26 April 2024 - 31 August 2024

The Parthenon and Byron

 

On the occasion of 200 years anniversary since Byron’s death.


On the occasion of 200 years since Lord Byron’s death, the Acropolis Museum honours his memory with a small, symbolic exhibition related to Lord Elgin’s seizure of the architectural sculptures of the Parthenon.

It is said that Byron’s last words before his death were about Greece:

"I gave her my time, my health, my presence, and now I am giving her my life. What more could I have done?"

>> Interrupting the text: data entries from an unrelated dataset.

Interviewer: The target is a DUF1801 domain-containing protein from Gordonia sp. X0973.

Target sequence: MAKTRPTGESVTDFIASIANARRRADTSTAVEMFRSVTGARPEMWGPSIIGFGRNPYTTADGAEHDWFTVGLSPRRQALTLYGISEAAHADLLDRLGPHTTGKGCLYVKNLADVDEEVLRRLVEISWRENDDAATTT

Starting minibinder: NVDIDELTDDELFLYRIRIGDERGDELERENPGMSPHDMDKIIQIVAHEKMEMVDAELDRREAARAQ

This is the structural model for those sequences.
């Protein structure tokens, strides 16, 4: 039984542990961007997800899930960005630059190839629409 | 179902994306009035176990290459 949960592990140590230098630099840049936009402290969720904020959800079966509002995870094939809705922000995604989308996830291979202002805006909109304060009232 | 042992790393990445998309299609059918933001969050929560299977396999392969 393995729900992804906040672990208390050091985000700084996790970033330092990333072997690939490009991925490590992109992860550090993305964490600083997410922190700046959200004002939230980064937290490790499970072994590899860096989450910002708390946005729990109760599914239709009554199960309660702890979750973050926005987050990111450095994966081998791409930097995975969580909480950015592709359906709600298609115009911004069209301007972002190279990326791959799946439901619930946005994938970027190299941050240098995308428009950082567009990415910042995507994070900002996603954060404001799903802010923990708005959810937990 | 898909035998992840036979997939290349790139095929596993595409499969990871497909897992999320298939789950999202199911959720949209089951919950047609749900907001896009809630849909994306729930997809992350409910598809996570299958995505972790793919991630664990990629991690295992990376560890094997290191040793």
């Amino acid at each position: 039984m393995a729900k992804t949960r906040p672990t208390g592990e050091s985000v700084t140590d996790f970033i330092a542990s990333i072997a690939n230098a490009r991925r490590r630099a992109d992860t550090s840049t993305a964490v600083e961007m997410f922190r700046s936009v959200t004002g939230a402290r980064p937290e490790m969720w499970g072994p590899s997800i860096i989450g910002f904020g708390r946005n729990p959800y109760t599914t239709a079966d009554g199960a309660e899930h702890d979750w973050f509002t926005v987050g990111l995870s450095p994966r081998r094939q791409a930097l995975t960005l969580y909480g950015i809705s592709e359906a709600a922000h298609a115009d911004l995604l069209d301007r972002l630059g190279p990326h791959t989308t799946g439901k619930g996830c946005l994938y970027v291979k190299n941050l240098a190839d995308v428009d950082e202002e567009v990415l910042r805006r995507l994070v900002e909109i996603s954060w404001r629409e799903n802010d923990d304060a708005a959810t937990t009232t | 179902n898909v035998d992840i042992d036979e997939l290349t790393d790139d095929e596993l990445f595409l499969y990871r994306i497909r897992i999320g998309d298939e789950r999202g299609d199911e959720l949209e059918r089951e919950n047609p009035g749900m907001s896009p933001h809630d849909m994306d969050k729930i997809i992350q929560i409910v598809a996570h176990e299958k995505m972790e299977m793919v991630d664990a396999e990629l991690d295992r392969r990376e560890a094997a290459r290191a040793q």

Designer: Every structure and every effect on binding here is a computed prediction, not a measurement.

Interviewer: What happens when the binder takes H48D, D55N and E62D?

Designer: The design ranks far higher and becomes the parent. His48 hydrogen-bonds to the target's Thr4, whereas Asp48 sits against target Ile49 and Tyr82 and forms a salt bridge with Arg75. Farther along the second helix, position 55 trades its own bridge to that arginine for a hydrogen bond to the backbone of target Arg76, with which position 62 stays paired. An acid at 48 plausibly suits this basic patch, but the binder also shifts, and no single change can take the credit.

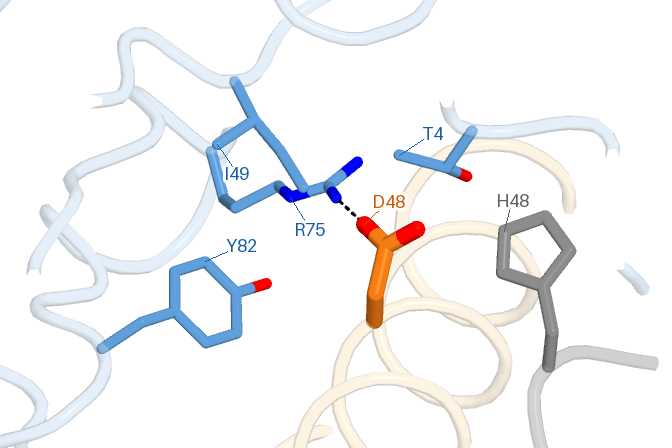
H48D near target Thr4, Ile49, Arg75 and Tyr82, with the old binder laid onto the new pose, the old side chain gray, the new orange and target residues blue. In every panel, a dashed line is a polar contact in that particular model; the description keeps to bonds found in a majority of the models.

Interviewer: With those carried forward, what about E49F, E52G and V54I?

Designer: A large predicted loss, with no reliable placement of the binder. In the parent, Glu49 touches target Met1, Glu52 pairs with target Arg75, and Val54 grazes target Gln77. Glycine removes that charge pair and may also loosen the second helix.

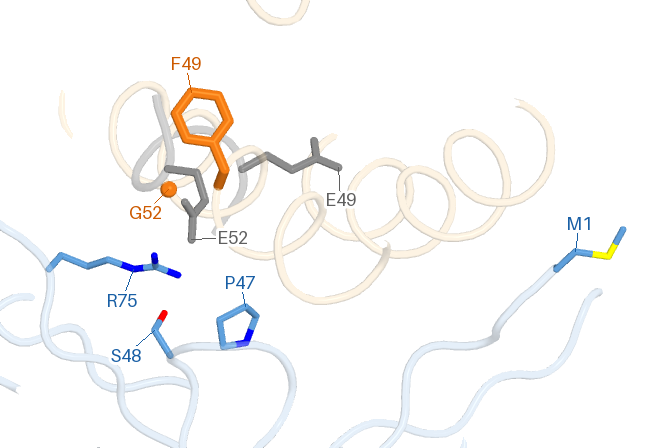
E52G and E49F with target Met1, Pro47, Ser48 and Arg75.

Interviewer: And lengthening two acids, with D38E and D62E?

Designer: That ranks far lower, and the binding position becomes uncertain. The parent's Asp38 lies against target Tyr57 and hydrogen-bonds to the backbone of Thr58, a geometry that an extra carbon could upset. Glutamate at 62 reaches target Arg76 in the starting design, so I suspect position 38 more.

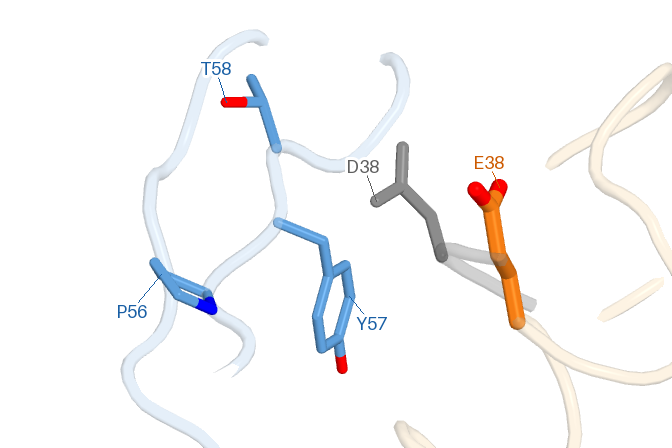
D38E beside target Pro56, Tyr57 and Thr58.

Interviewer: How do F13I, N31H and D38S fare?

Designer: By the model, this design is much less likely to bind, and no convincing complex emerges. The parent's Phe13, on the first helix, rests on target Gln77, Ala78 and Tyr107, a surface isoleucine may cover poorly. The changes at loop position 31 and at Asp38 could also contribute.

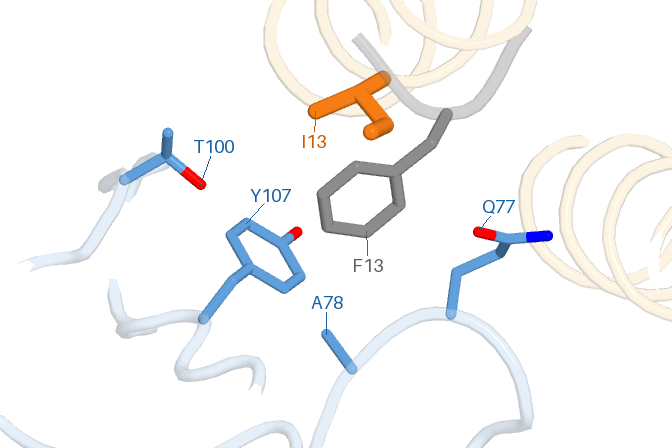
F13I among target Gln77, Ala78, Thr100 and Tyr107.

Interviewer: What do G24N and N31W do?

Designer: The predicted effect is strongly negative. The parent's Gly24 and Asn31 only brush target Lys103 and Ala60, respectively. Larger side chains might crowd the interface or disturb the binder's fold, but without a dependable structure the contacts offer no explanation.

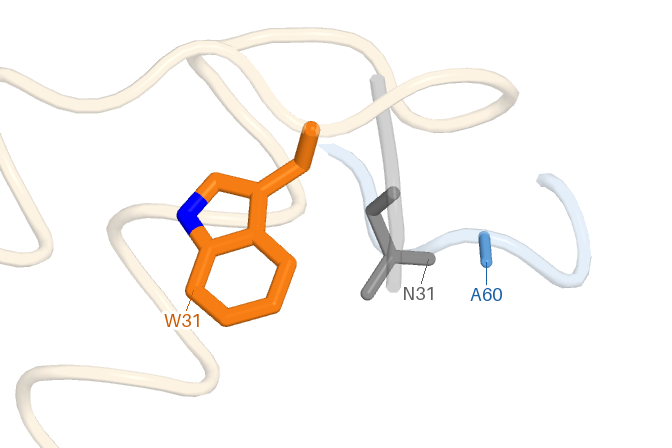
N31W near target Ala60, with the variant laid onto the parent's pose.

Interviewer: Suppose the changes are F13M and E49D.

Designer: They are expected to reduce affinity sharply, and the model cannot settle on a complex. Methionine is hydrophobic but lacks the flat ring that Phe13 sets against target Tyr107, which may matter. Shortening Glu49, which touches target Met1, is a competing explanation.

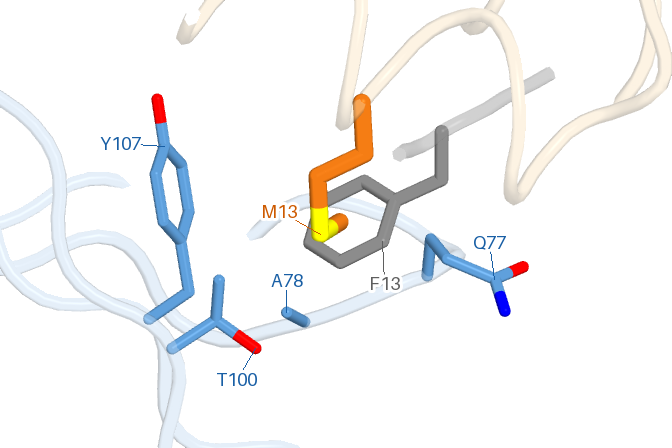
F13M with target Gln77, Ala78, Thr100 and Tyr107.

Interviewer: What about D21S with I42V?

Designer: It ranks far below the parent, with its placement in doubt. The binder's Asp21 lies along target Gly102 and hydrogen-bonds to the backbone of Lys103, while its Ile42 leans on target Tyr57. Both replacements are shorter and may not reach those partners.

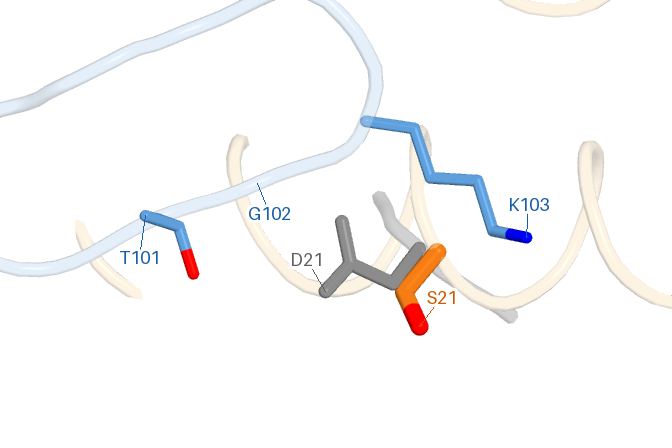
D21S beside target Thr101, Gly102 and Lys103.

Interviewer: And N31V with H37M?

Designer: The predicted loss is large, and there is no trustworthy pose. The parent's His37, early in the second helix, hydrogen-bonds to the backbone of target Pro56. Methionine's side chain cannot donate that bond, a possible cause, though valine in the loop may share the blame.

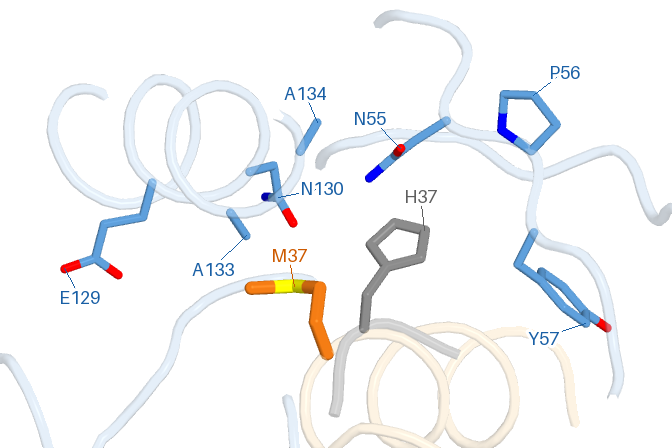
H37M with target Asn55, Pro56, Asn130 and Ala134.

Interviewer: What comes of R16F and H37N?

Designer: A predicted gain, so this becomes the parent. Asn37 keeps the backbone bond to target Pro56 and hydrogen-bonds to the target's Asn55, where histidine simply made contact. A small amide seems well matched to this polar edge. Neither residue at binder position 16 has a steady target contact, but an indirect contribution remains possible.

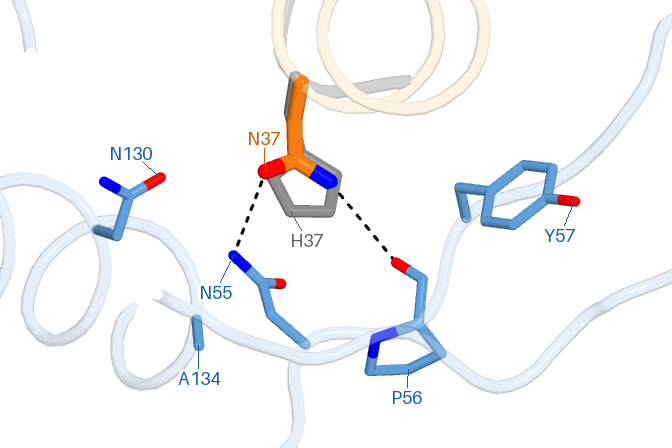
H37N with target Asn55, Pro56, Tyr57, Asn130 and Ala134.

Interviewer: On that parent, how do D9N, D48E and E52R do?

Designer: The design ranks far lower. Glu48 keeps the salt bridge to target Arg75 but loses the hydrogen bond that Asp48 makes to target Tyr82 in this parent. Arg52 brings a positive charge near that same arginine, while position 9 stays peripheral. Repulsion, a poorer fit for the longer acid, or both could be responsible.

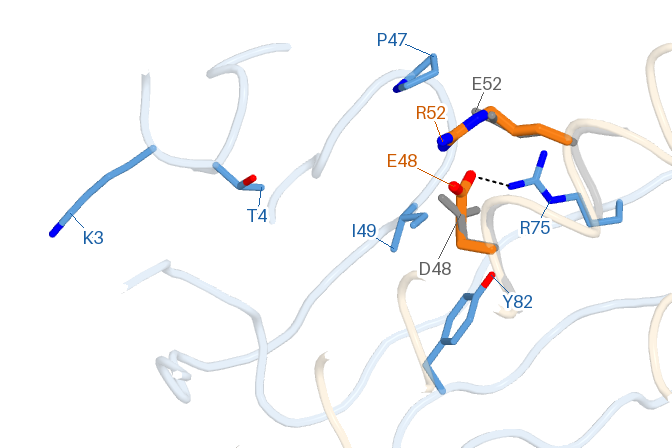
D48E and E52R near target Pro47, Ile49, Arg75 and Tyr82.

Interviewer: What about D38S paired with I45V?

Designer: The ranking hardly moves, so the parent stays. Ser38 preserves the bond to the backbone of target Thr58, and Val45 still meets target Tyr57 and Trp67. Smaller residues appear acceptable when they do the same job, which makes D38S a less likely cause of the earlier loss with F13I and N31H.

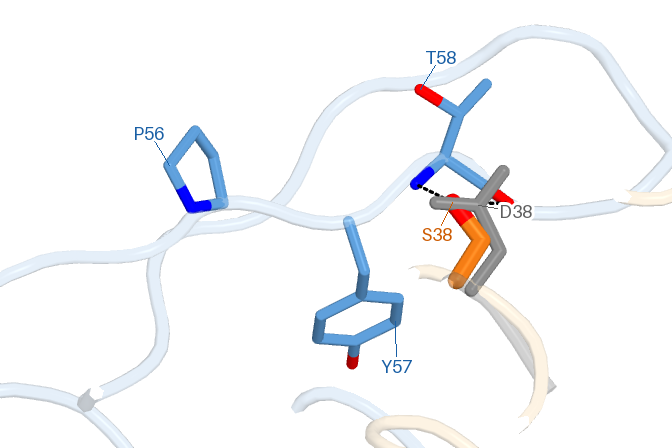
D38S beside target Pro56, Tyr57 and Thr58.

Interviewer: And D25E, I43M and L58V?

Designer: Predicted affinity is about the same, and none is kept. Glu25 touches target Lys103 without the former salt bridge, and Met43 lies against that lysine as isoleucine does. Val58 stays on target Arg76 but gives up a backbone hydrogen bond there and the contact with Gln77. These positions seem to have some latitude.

And yet, as one will notice in the small presentation at the Acropolis Museum ground floor, Byron left us one more, unexpected gift, that contributes eloquently and powerfully to the arguments for returning and reuniting the architectural sculptures of the Parthenon. It is Byron’s passport, an authentic Sultanic firman, which allowed him to travel across the territory of the Ottoman Empire. The firman-Byron’s passport provides yet another opportunity to challenge the argument of the alleged existence of Elgin’s “firman” which ostensibly sanctioned the removal of the Parthenon sculptures. Other than the firman, Museum visitors will have the opportunity to see the “Exodus from Messolonghi” (1827) by Louis Joseph Toussaint Rossignon, one of many painters inspired by this subject.

The small exhibition and the publication accompanying it include three sections:

a) a selection of annotated traveler images from the Acropolis and the Parthenon (by Carrey, Dodwell, Fauvel, Pars, among others),

b) a short biography and excerpts from Byron’s poems “The Curse of Minerva” and “Childe Harold’s Pilgrimage”, which refer to the brutal detachment and destruction of the Parthenon’s architectural sculptures by Elgin and their subsequent underhanded seizure and removal, and

c) Byron’s original passport, a genuine, unexpected Sultanic firman [Islamic royal mandate or decree], exhibited for the first time in the Museum, and serving as an opportunity to reopen the discussion on the return and reunification of the Parthenon sculptures.

The exhibition is open to the public at the Museum’s ground floor. No ticket is required.

The exhibition is accompanied by a bilingual publication (Greek-English) which is available in the Museum Shops.